Swisher Hygiene Inc.
- Company type: Private formerly Public
- Traded as: Nasdaq: SWSH
- Headquarters: Marrietta, Georgia, United States
- Key people: Richard L Marshall (President & CEO) William T. Nanovsky, CFO/VP Blake W. Thompson, COO/VP
- Products: Cleaning and sanitizing chemicals, janitorial services
- Revenue: $217.7 million/year
- Operating income: -$52 million/year (loss)
- Net income: -$153 million/year (loss)
- Number of employees: 1375
- Website: www.swisherhygiene.com

= Swisher Hygiene =

American sanitation company

Swisher Hygiene Inc. is a sanitation company in the United States which until 2015 traded on the NASDAQ. Originally a janitorial service company, two-thirds of its revenue are now generated by selling cleaning and sanitizing chemicals.

== History ==
Swisher was founded by Patrick Swisher to provide cleaning products and services for restaurants and other businesses. In November 2004, Fort Lauderdale, Florida, entrepreneurs Wayne Huizenga and Steve Berrard bought the firm for a reported $14 million.

Huizenga and Berrard paid Patrick $8.1 million for more than 900,000 shares to obtain a majority stake in the company. They operated Swisher as a private company until November 2, 2010, when Swisher became publicly traded through a reverse takeover of CoolBrands International Inc.

CoolBrands was once a major frozen food and dessert manufacturer based in Markham, Ontario. Due to financial problems, it had sold its core operating businesses (including Breyers yoghurt, Eskimo Pie and Chipwich) in 2007 and was little more than an empty corporate shell, but was still listed on the Toronto Stock Exchange. Swisher, through the reverse takeover, acquired the strength of CoolBrands' balance sheet and CoolBrands' status as a publicly traded enterprise.

As a publicly traded company, Swisher could pay in stock or partially in stock for acquisitions of other companies. It went on an acquisition spree in 2011, purchasing 54 different businesses nominally valued at $220 million. The acquisitions increased gross revenue but did not bring the company to profitability.

Swisher had purchased Fort Lauderdale-based Choice Environmental Services in February 2011 for $50 million in stock and an assumption of $41.5 million in debt. Glenn Miller and Neal Rodrigue, the former owners of Choice Environmental Services, had become the fourth-largest shareholders in Swisher under a merger agreement but were restricted from selling any of their shares, causing them substantial losses when the stock plummeted. They later sued.

The company had to re-state its 2011 financial information due to accounting irregularities, increasing that year's losses by $4.8 million before taxes. It incurred repeated quarterly losses through much of 2012, a year for which it missed Toronto Stock Exchange deadlines for both quarterly and annual financial reports. At one point, NASDAQ had threatened to de-list the stock due to reporting delays.

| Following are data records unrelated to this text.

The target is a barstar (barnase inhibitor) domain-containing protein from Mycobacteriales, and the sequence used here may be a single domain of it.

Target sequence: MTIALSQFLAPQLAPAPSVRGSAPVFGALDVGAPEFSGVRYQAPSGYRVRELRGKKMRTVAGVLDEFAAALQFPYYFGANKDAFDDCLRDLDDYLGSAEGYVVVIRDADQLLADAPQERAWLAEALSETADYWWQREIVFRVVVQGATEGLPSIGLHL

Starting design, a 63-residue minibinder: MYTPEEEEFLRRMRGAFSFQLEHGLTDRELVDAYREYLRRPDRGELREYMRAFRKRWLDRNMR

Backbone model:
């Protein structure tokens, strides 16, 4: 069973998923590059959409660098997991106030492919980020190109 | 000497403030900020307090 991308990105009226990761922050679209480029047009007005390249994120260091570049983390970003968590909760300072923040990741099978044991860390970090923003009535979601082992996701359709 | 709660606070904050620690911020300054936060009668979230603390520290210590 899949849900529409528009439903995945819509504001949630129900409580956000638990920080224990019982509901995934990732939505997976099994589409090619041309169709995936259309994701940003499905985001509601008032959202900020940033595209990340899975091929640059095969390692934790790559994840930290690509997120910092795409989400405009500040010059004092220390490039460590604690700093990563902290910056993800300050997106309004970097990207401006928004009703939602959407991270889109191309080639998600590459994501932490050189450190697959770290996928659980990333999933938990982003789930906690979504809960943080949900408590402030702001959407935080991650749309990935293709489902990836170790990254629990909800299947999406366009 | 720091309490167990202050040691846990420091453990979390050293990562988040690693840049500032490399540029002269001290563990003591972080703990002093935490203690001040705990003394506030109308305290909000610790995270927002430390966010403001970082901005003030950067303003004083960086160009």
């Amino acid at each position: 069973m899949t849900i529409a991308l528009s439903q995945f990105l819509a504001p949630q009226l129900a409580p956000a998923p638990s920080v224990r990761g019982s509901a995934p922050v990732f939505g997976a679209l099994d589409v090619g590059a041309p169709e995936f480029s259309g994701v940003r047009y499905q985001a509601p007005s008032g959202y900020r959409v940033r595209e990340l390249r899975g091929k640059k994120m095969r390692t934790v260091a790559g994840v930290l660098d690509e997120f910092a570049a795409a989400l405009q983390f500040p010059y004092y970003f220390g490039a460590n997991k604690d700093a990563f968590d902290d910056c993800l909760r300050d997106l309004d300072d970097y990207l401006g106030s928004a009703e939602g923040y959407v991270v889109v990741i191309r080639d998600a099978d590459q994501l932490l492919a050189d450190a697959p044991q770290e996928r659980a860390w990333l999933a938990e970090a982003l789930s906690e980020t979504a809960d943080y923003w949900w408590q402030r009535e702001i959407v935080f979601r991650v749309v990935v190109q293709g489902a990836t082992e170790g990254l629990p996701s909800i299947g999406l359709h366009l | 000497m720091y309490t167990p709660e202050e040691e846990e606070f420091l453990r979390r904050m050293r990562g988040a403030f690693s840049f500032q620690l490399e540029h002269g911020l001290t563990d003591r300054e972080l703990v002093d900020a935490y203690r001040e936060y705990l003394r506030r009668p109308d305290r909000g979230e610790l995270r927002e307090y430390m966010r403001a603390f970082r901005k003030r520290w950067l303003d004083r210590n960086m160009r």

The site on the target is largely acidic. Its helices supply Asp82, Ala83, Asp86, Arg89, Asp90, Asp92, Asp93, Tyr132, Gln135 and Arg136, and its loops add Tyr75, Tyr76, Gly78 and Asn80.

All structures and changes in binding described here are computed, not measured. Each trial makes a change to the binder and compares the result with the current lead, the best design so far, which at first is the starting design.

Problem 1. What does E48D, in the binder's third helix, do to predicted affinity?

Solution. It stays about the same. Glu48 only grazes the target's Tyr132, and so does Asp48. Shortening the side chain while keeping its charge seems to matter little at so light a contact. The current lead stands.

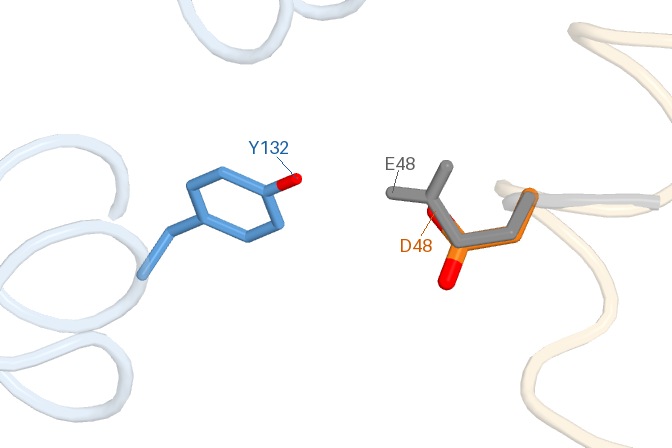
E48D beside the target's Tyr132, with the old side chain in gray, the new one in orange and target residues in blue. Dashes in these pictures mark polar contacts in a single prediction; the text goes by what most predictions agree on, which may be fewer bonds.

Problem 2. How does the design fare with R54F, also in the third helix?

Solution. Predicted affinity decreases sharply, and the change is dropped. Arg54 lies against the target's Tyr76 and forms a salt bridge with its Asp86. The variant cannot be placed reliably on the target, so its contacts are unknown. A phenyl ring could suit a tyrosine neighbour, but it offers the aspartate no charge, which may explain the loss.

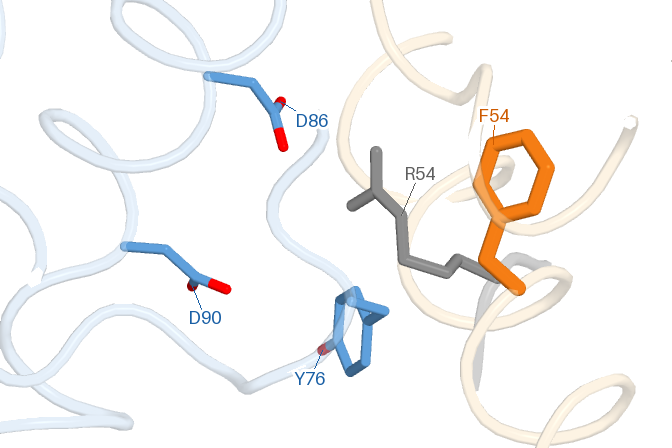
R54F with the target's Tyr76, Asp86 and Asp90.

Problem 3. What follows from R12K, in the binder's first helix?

On November 15, 2012, Swisher sold Choice Environmental Services to Waste Services of Florida for $125,000,000 in cash, using the money to repay debt.

The company's losses extended into 2012 and 2013. Thomas Byrne, previously president of Viacom and vice-chairman of Blockbuster Video, became Swisher's Interim President and CEO in February 2013 in an attempt to turn the company around. Wayne Huizenga, who worked with Byrne at Blockbuster, became chairman of the board. The company's stock by mid-year was trading below a dollar a share and the company lost $3/share in 2013, losses which continued into 2014.

On June 4, 2014, a reverse stock split replaced every ten existing shares in Swisher with one new share, as the company had to be brought out of penny stock territory and back above $1/share to retain a NASDAQ listing. As of July 2014, the stock was trading slightly above $4/share.

On Nov 2, 2015, the company's US operations were sold to Ecolab for $40.2 million and the company no longer has operating assets or revenue producing operations in the US.